== Segment start ==
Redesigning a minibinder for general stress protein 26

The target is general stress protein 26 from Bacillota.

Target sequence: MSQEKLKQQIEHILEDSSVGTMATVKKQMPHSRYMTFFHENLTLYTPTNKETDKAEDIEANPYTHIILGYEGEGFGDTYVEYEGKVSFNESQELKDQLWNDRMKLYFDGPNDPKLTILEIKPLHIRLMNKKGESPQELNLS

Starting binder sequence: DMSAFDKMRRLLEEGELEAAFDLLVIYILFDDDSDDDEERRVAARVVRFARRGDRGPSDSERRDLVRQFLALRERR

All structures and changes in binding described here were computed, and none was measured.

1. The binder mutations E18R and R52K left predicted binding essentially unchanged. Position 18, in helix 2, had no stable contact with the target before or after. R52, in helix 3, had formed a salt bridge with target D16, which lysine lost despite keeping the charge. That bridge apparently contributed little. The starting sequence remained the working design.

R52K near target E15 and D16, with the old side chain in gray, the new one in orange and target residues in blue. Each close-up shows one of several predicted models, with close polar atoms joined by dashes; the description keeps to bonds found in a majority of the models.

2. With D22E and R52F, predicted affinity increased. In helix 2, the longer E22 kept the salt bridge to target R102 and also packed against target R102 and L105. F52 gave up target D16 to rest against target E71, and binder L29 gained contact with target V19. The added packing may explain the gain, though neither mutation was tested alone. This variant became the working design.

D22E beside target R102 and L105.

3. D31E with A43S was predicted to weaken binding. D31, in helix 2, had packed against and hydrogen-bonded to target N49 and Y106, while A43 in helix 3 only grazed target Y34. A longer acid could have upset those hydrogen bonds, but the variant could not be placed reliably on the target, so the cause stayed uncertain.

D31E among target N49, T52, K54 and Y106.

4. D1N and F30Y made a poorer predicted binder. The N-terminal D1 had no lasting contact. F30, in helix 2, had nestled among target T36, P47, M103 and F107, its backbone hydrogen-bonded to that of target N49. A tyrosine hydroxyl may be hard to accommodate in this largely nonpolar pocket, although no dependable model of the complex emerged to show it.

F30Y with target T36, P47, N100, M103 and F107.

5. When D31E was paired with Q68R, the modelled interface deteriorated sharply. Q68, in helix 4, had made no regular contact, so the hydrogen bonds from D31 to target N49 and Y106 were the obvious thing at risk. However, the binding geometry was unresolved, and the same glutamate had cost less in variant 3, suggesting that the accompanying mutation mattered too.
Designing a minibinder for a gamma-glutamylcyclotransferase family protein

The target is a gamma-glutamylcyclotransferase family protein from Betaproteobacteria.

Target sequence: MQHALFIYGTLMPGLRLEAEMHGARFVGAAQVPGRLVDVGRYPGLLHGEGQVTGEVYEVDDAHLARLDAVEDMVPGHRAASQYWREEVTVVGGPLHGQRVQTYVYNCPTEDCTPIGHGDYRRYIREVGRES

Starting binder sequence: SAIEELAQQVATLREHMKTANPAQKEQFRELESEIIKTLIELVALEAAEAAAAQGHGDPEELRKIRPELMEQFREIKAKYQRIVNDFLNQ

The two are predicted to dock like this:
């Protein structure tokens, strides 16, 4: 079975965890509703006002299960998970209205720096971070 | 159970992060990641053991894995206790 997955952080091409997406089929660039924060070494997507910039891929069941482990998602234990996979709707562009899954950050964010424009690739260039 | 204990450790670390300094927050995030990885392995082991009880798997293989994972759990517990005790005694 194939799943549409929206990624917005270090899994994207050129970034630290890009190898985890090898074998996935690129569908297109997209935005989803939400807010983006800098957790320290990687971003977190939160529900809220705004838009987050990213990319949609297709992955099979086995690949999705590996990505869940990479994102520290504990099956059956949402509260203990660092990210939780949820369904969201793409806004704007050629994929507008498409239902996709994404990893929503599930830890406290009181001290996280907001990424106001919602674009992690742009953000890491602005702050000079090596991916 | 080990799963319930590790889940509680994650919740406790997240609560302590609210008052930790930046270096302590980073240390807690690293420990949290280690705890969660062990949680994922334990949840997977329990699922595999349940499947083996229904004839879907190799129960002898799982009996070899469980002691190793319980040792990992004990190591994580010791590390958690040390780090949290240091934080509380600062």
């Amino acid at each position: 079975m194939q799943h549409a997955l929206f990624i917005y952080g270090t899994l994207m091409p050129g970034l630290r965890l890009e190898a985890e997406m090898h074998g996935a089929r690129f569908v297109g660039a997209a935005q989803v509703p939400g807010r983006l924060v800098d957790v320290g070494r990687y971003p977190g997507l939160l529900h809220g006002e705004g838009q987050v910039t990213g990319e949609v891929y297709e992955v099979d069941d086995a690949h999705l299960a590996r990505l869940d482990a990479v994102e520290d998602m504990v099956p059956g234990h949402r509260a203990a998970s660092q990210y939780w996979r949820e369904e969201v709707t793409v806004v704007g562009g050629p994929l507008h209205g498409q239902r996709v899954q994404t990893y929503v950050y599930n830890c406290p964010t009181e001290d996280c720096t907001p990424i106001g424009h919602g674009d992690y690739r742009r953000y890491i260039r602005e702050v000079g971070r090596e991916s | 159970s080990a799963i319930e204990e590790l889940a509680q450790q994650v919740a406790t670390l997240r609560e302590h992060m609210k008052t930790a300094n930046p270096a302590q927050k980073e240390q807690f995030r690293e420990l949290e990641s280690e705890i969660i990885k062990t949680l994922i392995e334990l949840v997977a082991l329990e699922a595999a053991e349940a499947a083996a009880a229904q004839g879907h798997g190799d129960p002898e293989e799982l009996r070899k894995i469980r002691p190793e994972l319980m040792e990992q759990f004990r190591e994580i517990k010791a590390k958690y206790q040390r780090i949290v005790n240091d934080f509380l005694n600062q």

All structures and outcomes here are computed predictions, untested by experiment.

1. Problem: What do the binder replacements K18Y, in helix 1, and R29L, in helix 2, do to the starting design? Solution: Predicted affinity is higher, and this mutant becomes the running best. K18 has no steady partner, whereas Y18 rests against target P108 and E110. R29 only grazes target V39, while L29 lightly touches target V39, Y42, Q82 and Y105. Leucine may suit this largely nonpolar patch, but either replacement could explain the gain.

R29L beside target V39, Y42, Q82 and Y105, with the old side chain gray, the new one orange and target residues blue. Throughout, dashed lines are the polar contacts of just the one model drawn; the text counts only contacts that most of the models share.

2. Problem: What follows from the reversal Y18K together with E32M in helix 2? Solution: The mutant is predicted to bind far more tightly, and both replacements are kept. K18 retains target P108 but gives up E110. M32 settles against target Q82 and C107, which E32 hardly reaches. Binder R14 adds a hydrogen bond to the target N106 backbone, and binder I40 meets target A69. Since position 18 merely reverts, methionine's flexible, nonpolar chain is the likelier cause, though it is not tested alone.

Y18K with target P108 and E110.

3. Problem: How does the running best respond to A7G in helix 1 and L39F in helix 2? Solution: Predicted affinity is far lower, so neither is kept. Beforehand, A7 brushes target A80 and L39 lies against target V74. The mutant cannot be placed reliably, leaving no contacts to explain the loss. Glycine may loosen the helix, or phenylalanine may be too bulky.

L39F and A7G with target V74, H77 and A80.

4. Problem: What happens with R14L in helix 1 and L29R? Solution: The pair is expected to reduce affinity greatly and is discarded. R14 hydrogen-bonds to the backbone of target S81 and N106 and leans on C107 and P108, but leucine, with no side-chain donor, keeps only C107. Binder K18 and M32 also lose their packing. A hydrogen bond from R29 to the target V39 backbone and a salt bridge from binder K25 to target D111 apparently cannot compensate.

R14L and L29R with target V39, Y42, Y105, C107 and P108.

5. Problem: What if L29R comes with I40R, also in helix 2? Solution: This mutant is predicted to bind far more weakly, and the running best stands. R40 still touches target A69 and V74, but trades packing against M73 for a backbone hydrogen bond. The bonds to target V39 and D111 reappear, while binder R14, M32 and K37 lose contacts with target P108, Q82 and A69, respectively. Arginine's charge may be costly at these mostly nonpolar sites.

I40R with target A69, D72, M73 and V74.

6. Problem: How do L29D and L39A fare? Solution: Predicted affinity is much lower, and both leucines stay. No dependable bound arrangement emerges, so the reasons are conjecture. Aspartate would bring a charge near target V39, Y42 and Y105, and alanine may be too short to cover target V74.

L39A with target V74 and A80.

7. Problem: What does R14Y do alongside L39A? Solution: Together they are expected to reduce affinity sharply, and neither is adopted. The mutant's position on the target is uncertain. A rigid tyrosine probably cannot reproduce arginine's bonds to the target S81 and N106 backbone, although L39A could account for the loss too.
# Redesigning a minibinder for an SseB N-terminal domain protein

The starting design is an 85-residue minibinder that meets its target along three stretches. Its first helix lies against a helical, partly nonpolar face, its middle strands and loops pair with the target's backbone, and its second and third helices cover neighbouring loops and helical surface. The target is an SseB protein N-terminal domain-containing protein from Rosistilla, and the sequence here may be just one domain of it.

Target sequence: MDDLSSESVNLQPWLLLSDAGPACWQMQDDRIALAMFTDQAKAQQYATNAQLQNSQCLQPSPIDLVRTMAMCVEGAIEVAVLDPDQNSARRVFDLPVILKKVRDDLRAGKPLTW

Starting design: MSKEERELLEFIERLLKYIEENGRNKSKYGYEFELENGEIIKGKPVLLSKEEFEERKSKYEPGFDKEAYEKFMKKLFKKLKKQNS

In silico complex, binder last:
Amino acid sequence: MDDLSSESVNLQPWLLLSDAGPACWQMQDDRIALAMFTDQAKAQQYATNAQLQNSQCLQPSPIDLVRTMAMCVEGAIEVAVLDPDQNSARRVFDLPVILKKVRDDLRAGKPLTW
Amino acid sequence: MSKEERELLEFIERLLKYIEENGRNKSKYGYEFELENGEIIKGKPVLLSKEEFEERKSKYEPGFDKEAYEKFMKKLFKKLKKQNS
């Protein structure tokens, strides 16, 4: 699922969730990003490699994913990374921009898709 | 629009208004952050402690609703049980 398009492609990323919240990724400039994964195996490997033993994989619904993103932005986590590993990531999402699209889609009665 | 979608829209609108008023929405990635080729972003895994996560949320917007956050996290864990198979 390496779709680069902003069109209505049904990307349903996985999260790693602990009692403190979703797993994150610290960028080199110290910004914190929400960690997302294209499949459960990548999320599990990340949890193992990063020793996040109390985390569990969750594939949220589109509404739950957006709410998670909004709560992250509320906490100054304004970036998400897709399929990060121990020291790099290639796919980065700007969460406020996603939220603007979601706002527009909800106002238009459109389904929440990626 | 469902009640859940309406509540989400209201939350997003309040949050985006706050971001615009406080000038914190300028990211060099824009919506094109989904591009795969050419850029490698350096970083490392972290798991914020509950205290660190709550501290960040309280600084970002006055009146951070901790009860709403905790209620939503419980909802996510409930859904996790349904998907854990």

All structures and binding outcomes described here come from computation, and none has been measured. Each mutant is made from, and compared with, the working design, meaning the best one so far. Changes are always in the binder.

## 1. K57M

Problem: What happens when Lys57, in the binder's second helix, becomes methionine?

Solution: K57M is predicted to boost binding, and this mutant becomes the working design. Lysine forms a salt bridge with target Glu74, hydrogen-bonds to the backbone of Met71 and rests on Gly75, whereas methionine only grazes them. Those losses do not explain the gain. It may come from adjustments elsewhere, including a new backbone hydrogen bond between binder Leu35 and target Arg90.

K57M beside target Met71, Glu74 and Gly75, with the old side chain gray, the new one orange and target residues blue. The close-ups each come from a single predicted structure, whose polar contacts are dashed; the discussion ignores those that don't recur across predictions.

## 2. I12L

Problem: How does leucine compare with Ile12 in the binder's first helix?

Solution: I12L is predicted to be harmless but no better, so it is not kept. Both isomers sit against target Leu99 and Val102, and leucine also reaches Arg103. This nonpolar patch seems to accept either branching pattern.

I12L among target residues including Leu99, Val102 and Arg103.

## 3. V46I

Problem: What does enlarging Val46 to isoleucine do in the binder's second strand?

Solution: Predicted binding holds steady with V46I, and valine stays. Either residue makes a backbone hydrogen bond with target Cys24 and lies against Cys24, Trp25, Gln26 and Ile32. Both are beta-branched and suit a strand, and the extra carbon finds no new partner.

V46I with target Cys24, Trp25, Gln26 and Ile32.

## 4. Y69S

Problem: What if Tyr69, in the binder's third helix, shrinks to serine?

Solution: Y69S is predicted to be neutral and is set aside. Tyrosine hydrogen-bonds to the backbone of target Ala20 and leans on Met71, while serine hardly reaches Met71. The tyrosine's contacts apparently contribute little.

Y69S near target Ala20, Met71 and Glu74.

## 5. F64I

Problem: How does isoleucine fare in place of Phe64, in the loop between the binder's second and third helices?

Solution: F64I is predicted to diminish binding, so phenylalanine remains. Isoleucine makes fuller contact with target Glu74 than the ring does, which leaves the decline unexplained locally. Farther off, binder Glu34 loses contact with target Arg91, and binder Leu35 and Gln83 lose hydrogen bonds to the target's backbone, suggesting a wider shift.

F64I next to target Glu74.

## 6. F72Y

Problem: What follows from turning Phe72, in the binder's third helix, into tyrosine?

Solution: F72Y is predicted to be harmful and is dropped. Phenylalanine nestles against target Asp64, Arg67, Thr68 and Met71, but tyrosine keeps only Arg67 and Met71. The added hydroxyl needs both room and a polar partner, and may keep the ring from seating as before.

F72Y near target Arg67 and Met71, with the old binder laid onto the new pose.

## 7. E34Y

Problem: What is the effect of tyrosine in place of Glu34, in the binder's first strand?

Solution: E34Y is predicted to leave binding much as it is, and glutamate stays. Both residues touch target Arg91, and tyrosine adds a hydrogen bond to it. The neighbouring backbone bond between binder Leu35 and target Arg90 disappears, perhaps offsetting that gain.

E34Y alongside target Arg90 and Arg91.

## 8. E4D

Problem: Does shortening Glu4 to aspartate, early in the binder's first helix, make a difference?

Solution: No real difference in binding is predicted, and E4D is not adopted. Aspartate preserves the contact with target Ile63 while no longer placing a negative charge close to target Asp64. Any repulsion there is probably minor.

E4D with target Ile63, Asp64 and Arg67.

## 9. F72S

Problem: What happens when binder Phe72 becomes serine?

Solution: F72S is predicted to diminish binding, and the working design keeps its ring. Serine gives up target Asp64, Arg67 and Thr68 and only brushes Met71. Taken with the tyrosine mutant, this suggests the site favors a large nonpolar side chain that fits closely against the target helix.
== Segment end ==
▶ _WHAT YOU HAVE TO DO_: Exactly as they appear, copy the lines of the listing above from the first through the one that contains "All structures and changes", and nothing more.

▶ _TASK ANSWER_:
Redesigning a minibinder for general stress protein 26

The target is general stress protein 26 from Bacillota.

Target sequence: MSQEKLKQQIEHILEDSSVGTMATVKKQMPHSRYMTFFHENLTLYTPTNKETDKAEDIEANPYTHIILGYEGEGFGDTYVEYEGKVSFNESQELKDQLWNDRMKLYFDGPNDPKLTILEIKPLHIRLMNKKGESPQELNLS

Starting binder sequence: DMSAFDKMRRLLEEGELEAAFDLLVIYILFDDDSDDDEERRVAARVVRFARRGDRGPSDSERRDLVRQFLALRERR

All structures and changes in binding described here were computed, and none was measured.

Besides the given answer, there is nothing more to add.